If you were not able to pool it would mean you were suddenly only able to run 10,000 tests.

I've seen the occasional twitter conspiracy theories about Dileepa's reporting on this stuff, so here's another piece making the same point, also on Tuesday.  

The Ministry said labs were able to process 42,000 tests on a daily basis, with a surge capacity of 62,000, and plans were in place to ensure they continued to operate during community spread, but it declined to elaborate on what those plans involved.

Taylor said that processing even 40,000 tests a day was a stretch because a rise in positive cases prevented labs from “pooling”, the practice of processing batches of five to eight samples at once, and only doing individual tests if a batch returned a positive result.

“If you get a 30 per cent positivity rate, you can’t do that, so that instantly drops your ability to test really quickly.”

Funny that an obvious point made in an oped column attracts the hate, then reporters go and check on things, and find that we will indeed fall over in the same way that Australia fell over - which should have been really obvious to everybody much earlier. 

Wish I had been wrong. 

Meanwhile, bless poor Doug Hitchon from Mahana. 

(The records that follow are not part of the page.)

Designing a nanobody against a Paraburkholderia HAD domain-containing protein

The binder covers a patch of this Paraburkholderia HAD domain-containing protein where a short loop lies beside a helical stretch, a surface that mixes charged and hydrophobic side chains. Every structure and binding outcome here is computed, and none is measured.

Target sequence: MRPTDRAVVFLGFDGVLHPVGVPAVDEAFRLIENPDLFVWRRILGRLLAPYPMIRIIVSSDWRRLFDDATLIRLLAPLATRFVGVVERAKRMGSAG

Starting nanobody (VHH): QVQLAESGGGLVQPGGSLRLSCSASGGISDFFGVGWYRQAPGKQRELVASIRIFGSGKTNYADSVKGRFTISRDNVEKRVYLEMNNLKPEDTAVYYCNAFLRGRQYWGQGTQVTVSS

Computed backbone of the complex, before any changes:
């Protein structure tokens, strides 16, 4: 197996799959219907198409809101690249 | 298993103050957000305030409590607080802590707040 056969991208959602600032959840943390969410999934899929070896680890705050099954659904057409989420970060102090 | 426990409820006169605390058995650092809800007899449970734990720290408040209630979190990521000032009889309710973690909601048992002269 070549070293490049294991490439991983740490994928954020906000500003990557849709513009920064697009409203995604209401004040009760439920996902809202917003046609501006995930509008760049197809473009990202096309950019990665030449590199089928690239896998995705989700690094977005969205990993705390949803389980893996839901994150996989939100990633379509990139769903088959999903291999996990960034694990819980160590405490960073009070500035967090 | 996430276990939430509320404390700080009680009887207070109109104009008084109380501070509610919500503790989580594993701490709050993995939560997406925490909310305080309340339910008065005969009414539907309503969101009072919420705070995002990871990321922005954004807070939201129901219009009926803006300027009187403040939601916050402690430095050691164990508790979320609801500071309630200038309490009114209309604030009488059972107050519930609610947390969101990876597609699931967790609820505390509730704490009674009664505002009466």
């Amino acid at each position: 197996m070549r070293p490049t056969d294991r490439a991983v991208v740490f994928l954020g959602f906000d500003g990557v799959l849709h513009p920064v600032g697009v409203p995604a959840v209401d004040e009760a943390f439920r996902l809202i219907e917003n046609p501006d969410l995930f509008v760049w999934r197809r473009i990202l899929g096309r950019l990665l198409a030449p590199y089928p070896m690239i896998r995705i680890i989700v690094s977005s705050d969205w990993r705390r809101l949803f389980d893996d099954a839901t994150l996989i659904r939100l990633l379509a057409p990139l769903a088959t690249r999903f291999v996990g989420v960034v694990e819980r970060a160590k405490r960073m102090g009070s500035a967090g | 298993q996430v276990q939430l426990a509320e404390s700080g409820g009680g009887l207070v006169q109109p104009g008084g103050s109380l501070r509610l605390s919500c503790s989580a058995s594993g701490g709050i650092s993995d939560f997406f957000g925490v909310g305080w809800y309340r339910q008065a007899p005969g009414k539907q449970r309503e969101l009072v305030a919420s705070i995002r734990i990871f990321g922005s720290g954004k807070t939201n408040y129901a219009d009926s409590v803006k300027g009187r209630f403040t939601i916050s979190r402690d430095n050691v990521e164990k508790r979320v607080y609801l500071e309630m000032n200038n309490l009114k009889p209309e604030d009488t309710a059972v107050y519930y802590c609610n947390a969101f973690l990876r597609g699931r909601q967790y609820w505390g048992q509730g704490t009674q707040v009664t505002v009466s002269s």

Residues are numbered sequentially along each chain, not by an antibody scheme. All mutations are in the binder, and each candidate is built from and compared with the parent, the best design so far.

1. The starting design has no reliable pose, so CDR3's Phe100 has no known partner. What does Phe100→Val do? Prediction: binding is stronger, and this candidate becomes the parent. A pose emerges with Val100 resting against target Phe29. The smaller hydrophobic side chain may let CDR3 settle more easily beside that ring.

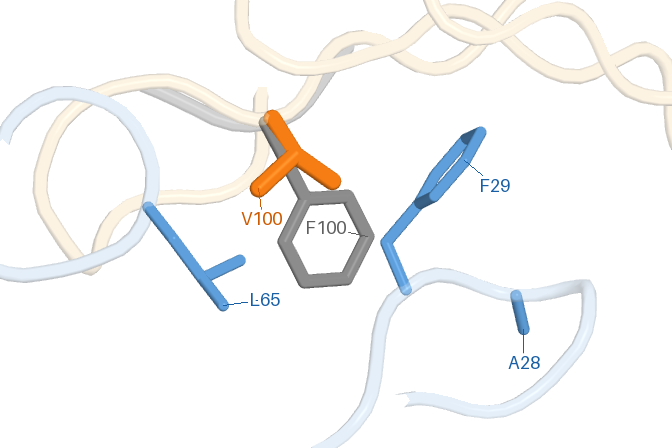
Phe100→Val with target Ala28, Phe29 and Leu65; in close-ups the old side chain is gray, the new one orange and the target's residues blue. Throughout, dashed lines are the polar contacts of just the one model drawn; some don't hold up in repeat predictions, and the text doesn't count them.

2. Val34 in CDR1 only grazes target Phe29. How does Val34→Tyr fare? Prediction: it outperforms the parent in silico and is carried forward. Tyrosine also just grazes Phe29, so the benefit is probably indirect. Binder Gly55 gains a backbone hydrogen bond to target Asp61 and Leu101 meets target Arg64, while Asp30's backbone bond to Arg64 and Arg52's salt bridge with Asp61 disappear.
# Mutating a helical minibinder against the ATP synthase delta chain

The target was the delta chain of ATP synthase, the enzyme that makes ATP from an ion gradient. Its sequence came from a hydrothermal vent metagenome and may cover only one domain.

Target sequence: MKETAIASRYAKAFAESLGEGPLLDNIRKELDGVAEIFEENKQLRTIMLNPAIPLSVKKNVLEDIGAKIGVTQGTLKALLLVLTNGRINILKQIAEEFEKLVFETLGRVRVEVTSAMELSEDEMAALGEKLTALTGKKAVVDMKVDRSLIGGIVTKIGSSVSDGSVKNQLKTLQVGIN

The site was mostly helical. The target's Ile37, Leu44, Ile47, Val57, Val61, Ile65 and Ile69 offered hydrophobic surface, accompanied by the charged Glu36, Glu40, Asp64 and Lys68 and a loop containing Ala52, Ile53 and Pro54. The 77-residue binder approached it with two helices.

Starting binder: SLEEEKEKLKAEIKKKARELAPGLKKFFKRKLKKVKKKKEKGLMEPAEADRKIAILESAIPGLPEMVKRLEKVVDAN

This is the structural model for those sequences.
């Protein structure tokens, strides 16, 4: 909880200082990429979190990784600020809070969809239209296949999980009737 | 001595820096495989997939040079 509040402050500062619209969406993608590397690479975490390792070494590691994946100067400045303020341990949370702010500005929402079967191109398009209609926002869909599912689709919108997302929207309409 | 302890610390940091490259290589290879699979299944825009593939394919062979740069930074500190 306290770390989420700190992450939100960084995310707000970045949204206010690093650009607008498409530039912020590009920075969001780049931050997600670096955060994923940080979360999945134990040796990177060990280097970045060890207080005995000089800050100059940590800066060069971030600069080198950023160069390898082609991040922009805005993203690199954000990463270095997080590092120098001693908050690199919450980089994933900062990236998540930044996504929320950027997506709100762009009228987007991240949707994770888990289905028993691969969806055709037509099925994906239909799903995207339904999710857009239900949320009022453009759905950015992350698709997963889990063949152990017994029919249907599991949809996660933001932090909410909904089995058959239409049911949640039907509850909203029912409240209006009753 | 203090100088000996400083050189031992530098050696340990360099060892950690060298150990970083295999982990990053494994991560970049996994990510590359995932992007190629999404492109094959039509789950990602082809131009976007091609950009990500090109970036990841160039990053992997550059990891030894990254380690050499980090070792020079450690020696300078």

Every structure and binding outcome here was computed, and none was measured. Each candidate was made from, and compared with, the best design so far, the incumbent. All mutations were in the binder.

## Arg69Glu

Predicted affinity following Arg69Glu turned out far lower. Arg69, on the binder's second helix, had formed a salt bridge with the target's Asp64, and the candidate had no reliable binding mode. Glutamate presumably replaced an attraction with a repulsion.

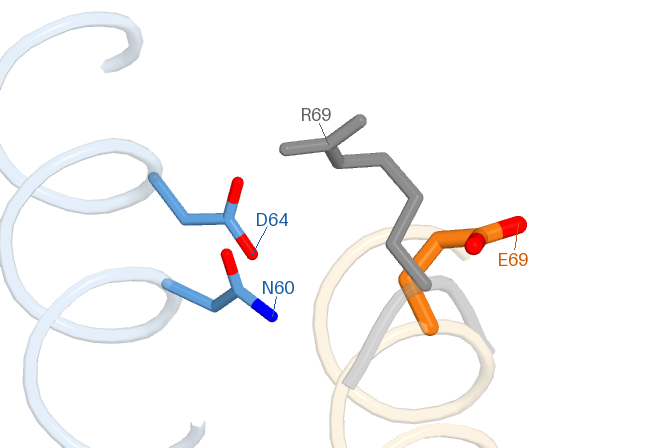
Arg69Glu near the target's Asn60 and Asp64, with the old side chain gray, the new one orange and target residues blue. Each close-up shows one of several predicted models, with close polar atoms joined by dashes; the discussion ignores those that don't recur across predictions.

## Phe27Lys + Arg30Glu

He doesn't know that the government banned importing RATs until real recently, and now heavily restricts how they can be imported. So he blames private enterprise for failing to get them in. 

And he also doesn't know that the government, back in October, set legislation giving itself the power to requisition any equipment that testing labs might import - so it would be an awfully charitable company who would spend a lot of money expanding their lab capacity. 

Democracy's the theory that the common person knows what he wants, and deserves to get it good and hard. We're going to be getting it good and hard for pretending for far too long that the border system could never fail and so there was no urgency in getting anything else ready.